Прав американец, каждый человек бог, и мы явились в это проклятое место для того, чтобы сделать из себя самих богов, будь они даже самые презренные на вид. Это ответ, который лежит в самом сердце этого города; это то, что мы всегда понимали.

Всю свою жизнь он стремился, как должны делать и остальные, к такому положению, а теперь, когда он его нашел, остается только подчиниться.

— Подчиниться! — кричал на Бетховена Селус. — Да будет так! Делай так, как ты хочешь! — Он разглядывал на расстоянии лагерь, ближайшие силуэты, которые в неотложности нужд Калигулы расступились, чтобы освободить место. Я бы это сам сделал, если бы мог, подумал Селус, и я так сделаю. Сделаю.

— Теперь я понимаю, зачем мы вернулись к берегам Реки, — сказал он, обращаясь к Хьюи Лонгу. — Это все время нас ждало, да?

Лонг улыбнулся, тряхнул головой, протянул руки Селусу.

Выражение его лица было странным, абстрактным. Бетховен, боровшийся в сильной хватке Лонга, вдруг сдался, опустился на колени, потом нагнулся к земле и потерся лбом о грязь.

— Вы его не остановите, — пробормотал Бетховен. — Ничего не может снова прекратиться. Это ответ, да? Вот что вы хотели дать мне понять, вот почему вы привели меня обратно — чтобы унизить меня.

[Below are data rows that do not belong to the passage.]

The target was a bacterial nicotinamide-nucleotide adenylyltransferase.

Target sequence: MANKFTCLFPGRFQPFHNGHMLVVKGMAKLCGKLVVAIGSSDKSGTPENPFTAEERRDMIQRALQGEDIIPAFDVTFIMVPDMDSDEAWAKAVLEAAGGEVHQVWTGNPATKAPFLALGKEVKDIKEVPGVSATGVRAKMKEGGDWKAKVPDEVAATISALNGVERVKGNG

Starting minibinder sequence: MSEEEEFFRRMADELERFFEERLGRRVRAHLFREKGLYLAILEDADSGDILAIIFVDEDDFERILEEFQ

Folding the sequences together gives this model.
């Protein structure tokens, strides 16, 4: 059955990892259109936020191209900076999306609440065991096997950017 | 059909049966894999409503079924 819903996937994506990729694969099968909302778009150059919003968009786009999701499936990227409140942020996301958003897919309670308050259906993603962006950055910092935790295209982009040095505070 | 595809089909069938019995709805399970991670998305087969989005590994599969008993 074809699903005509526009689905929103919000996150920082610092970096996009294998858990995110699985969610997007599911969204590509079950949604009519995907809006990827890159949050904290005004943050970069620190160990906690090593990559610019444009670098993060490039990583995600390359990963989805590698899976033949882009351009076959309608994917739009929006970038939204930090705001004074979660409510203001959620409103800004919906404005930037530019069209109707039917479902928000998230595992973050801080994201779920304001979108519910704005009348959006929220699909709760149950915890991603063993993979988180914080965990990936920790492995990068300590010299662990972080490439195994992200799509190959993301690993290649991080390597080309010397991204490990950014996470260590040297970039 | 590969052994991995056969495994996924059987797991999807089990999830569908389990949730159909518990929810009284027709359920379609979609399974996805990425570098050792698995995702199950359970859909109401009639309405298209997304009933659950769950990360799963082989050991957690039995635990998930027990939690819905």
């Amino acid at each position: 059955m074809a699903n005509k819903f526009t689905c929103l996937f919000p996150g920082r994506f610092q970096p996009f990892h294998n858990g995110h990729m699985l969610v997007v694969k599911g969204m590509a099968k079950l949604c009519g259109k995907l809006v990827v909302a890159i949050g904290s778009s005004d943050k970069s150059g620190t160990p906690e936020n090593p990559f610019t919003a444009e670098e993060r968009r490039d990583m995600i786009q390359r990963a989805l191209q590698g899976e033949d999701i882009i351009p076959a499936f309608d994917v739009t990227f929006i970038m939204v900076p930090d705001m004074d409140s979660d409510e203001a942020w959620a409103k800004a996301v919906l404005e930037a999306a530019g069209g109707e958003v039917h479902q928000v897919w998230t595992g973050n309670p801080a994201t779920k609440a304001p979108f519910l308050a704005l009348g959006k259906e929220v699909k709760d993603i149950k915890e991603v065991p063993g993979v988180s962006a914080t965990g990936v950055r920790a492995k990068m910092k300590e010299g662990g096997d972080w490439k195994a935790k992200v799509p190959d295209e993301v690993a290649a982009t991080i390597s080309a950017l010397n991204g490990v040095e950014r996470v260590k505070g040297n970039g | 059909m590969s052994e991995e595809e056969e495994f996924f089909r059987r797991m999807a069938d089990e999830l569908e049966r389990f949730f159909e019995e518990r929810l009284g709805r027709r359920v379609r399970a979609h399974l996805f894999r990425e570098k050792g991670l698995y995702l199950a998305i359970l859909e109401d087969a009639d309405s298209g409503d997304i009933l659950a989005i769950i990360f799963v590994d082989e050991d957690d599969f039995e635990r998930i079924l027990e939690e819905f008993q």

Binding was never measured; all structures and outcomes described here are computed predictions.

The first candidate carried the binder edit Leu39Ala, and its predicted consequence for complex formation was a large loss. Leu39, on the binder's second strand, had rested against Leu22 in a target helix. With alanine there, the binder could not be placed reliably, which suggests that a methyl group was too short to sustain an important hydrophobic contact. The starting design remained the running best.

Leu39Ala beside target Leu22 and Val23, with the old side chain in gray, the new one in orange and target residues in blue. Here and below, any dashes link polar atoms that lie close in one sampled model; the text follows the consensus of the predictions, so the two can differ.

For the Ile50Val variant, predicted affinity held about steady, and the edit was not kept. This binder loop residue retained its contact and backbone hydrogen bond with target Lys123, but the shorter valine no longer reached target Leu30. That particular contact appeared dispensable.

— Не знаю я об этом ничего, сынок, — возразил Хьюи Донг. Он слегка улыбнулся и поглядел на Селуса. — Но мы считаем, что теперь знаем ответ, да?

— Да, — подтвердил Селус. Перед ним повисла туманная и прочная дымка, он мог бы ее смахнуть одним движением руки, но предпочел этого не делать. — Да, я понимаю. Всяк человек бог.

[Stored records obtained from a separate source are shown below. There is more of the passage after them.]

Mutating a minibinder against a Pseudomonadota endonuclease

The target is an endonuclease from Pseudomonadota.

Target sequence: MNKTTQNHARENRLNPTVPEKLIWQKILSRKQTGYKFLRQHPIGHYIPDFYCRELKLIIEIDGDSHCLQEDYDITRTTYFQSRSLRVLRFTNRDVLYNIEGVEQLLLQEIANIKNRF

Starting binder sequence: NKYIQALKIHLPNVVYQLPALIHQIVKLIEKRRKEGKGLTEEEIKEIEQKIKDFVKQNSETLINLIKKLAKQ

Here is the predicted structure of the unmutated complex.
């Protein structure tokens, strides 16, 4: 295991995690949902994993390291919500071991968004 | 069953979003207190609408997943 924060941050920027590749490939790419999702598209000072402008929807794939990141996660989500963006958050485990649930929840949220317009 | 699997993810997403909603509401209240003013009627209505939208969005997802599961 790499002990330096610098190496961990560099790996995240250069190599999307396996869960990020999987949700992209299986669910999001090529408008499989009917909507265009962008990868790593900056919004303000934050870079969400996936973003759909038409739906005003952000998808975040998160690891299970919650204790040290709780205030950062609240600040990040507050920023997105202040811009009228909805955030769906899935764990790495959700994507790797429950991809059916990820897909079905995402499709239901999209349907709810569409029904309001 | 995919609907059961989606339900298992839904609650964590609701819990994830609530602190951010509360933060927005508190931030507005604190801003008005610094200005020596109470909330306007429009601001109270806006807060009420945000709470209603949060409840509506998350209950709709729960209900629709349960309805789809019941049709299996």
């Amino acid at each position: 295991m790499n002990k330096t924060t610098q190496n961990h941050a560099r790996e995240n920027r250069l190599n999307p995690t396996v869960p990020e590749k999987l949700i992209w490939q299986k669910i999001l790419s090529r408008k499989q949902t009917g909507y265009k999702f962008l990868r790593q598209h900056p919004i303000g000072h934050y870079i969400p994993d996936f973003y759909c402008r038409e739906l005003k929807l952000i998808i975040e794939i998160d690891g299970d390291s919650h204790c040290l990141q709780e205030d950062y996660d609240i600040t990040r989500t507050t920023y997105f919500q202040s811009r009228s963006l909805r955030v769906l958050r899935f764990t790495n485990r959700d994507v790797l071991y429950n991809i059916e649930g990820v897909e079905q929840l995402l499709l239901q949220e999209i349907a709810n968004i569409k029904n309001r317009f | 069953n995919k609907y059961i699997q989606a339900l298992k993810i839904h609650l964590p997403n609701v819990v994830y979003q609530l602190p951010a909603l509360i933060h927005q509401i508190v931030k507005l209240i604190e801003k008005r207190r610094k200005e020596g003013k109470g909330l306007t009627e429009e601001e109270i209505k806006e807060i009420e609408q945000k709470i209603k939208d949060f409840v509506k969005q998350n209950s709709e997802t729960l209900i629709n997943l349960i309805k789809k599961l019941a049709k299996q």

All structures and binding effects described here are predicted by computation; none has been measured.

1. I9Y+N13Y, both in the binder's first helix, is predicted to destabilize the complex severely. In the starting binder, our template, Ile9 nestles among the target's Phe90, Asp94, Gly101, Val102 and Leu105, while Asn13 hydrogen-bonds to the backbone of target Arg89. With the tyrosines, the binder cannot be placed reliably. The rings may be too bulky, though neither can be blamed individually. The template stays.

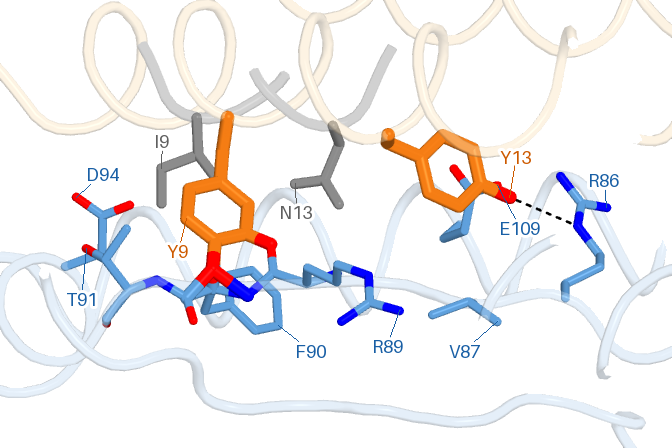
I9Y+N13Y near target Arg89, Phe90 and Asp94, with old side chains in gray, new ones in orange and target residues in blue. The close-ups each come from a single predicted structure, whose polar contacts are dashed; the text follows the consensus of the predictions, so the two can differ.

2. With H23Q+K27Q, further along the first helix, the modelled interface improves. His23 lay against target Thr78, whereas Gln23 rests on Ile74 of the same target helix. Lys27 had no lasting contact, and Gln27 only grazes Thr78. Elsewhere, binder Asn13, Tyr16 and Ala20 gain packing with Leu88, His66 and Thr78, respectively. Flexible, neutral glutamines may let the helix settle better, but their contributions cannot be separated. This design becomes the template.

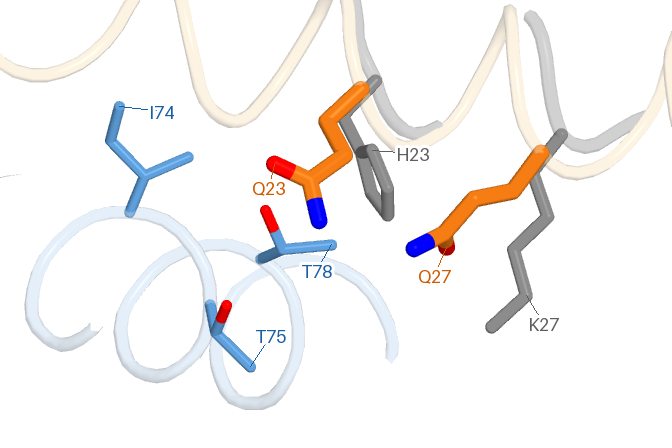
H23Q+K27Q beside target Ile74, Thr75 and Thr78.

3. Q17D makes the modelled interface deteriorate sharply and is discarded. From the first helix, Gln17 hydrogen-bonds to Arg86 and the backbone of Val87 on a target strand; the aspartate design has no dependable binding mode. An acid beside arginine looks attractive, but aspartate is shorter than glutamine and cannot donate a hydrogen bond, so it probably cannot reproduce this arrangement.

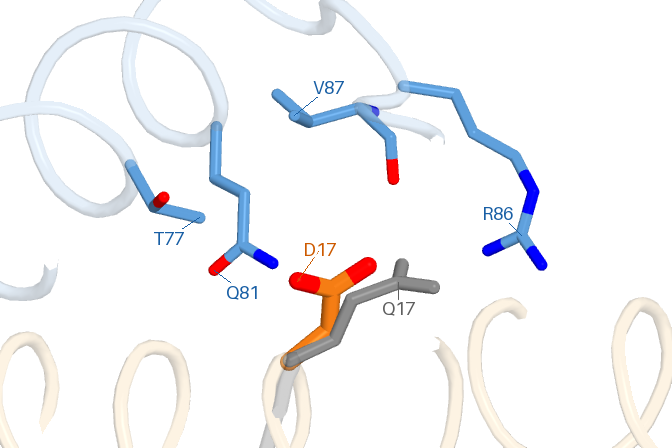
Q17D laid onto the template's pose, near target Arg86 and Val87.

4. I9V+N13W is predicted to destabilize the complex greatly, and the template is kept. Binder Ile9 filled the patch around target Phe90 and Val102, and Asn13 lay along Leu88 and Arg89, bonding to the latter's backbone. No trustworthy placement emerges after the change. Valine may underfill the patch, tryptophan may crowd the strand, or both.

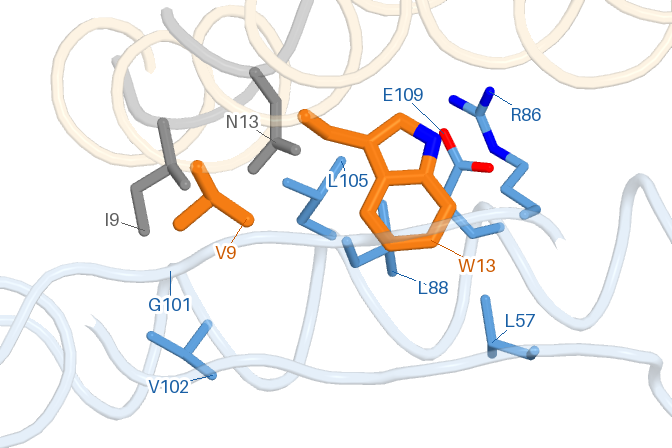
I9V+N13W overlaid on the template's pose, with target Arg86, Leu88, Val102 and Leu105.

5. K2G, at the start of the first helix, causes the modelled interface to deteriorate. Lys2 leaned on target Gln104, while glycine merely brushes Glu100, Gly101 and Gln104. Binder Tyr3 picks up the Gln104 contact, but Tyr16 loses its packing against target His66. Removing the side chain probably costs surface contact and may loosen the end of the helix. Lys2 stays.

— Он взглянул на зачарованного угрюмого Бетховена. — Даже ты, — сказал он. — И я, и все остальные. Вот что должно нам открыться.

Голос Калигулы проблеял сквозь дымку, сквозь поразительную тишину Мира Реки. Селус услышал пение императора, затем томительный крик его облегчения. Будь я проклят, подумал он, а затем: да, наверное, я проклят. Наверное, мы все прокляты. Что точно то же самое, что и быть свободным.

* * *

— Так он, конечно, положил того цыпленка в горшок, да? — спросил Хьюи Лонг. — Посмотрите на человека, который поставил машину в гараж. — Он крякнул и подивился, что скажет на это Селус. — Так скажи, — обратился он к Бетховену, который теперь тихонько всхлипывал у него за спиной, — что, как ты думаешь, сказал бы англичанин?

— Мussessein, — сказал Бетховен. — Ess mussein.

* * *

Великолепный в своих делах, победоносный относительно своего облегчения, бог Калигула вышел из нейтральной формы, которая служила ему так хорошо, — однако, ее было достаточно для настоящего времени, хотя, конечно, будет и получше, — и посмотрел на своих подданных, расположившихся лагерем на расстоянии, упавших на колени, чтобы служить и изменять ему.

— О да, — спокойно произнес он. — О да, измена и служение — это ведь одно и то же.

Он привел в порядок свою одежду, встал, отпихнул набок признак своего возвращения и шагнул к небольшому пространству, освобожденному для него слугами Мира Реки, к его трибуне, откуда он будет говорить. Он соберет их вокруг себя и отдаст им команды, и тогда начнется истинная и окончательная природа его царствования. Издалека он слышал пронзительные крики, воздающие ему почести, а скоро явится сам Клавдий, чтобы свидетельствовать, чтобы склониться перед ним и служить ему. Всяк человек бог, да… но этот бог, даровавший Мир Реки, его терпимость, его безумие и его сокровища… этот бог — человек.